── Supplied information

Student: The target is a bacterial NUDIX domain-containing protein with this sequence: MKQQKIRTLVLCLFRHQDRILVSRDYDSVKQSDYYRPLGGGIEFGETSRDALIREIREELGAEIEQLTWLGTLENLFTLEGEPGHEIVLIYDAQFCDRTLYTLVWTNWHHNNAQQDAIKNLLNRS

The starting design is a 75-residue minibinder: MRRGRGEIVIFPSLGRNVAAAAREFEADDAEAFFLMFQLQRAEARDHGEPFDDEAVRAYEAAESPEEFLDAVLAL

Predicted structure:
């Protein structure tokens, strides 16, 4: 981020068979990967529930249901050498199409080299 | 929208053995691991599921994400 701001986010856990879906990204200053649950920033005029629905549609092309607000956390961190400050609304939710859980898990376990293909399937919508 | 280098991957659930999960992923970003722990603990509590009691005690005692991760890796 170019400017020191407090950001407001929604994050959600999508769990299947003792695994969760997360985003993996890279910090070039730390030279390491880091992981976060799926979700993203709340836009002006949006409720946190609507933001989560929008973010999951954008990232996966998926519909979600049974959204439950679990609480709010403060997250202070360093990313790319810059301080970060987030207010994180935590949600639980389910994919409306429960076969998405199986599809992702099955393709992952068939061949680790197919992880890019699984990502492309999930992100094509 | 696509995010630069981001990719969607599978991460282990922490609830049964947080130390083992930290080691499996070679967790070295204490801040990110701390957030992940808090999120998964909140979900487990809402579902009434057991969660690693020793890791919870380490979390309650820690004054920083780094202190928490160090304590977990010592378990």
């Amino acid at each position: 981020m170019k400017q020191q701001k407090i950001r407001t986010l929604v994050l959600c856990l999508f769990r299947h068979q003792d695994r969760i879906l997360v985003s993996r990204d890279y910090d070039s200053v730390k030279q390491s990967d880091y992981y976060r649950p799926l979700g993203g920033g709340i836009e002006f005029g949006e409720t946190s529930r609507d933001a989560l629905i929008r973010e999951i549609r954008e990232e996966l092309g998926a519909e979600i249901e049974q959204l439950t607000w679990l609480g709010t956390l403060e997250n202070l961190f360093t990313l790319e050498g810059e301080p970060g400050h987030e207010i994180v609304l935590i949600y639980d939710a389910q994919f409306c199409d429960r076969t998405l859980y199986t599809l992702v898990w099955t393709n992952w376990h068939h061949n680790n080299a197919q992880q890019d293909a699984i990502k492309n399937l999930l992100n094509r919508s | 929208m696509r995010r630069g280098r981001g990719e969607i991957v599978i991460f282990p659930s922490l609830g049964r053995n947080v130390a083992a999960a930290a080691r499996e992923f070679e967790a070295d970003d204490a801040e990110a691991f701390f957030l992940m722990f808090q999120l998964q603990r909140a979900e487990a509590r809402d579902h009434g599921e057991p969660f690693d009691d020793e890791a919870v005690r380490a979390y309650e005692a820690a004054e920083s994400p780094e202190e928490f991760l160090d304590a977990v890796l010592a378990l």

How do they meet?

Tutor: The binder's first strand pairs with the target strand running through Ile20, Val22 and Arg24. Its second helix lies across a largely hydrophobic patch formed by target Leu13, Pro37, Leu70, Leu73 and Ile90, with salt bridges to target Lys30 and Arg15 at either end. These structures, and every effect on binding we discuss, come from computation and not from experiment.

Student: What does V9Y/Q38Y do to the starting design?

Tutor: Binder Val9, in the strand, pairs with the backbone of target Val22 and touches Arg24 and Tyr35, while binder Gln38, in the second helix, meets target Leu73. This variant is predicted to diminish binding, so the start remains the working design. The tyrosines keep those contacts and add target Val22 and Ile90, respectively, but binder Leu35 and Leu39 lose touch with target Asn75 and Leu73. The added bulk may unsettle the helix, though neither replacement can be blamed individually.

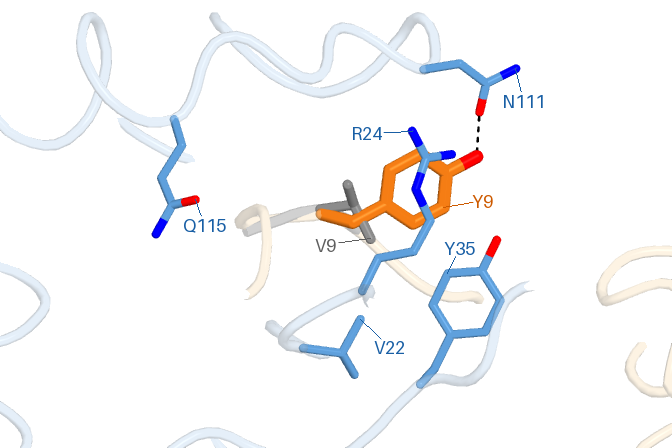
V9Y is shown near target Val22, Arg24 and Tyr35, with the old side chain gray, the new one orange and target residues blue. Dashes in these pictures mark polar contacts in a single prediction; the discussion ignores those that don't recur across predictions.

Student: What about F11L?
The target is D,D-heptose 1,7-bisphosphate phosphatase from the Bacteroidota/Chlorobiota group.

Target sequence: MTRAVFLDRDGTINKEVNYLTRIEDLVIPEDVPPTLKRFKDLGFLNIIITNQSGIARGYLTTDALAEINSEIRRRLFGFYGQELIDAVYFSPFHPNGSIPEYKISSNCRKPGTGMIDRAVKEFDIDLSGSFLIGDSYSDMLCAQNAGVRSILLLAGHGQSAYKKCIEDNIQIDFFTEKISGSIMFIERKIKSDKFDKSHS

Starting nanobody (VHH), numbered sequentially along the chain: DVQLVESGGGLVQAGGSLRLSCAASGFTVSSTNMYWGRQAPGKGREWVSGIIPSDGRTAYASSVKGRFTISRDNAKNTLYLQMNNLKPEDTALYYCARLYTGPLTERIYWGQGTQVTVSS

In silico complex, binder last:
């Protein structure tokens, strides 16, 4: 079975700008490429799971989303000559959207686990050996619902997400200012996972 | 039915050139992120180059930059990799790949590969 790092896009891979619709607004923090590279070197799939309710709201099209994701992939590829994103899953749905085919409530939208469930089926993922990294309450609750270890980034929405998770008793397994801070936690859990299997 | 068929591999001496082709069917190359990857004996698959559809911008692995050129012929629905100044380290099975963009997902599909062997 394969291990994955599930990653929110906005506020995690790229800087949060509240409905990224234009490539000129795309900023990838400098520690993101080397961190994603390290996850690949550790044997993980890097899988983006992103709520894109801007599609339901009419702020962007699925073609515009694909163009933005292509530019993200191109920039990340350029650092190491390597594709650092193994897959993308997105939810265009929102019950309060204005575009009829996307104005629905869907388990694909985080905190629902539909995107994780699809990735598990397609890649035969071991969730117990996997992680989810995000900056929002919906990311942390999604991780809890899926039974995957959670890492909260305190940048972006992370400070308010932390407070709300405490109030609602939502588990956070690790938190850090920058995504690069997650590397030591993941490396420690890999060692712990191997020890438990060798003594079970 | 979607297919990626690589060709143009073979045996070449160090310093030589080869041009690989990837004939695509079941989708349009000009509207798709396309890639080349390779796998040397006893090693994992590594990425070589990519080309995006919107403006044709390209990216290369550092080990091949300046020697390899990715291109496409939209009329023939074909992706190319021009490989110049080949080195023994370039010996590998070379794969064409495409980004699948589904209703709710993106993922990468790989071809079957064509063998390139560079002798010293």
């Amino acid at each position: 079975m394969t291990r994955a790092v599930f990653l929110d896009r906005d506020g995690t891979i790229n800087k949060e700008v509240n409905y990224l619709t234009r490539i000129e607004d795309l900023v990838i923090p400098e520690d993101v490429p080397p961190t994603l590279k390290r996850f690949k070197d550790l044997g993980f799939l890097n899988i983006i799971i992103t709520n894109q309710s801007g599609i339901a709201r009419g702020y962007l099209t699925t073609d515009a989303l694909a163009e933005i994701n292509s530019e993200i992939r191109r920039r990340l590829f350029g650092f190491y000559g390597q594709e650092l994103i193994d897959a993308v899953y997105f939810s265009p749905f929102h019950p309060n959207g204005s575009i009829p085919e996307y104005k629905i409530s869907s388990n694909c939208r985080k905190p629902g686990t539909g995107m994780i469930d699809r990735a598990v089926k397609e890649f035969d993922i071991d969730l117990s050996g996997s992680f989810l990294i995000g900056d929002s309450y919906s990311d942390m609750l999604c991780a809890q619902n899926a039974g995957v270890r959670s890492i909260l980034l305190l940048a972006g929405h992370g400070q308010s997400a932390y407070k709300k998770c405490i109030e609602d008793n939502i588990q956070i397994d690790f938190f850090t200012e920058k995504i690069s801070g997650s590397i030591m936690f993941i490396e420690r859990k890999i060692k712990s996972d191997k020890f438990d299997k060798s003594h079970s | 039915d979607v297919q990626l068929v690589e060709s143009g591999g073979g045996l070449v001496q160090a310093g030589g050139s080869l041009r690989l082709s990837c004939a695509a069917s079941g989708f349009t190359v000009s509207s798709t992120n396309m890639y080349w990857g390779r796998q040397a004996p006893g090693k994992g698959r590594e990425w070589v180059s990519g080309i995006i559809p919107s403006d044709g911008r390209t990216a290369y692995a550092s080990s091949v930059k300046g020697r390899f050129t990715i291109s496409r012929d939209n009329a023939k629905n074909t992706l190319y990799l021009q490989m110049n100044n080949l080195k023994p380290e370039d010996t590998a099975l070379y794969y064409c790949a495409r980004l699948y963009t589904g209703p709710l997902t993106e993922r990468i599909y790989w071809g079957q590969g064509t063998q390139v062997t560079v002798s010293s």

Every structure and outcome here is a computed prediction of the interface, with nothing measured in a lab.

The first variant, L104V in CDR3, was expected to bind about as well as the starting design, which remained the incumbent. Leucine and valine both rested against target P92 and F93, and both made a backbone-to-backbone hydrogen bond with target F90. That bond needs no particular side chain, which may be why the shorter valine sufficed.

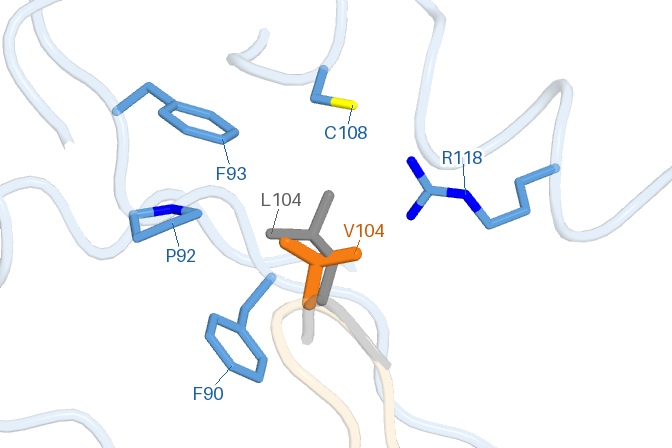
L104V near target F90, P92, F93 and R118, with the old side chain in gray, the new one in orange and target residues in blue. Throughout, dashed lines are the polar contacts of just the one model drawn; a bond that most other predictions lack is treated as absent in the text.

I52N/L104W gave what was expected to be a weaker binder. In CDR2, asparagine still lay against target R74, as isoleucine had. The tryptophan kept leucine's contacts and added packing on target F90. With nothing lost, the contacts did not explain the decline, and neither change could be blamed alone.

────

Your task:
Copy out, exactly and alone, the lines of the entries above between the ones holding "Every structure and" and "The first variant, L104V", inclusive.

Task response:
Every structure and outcome here is a computed prediction of the interface, with nothing measured in a lab.

The first variant, L104V in CDR3, was expected to bind about as well as the starting design, which remained the incumbent. Leucine and valine both rested against target P92 and F93, and both made a backbone-to-backbone hydrogen bond with target F90. That bond needs no particular side chain, which may be why the shorter valine sufficed.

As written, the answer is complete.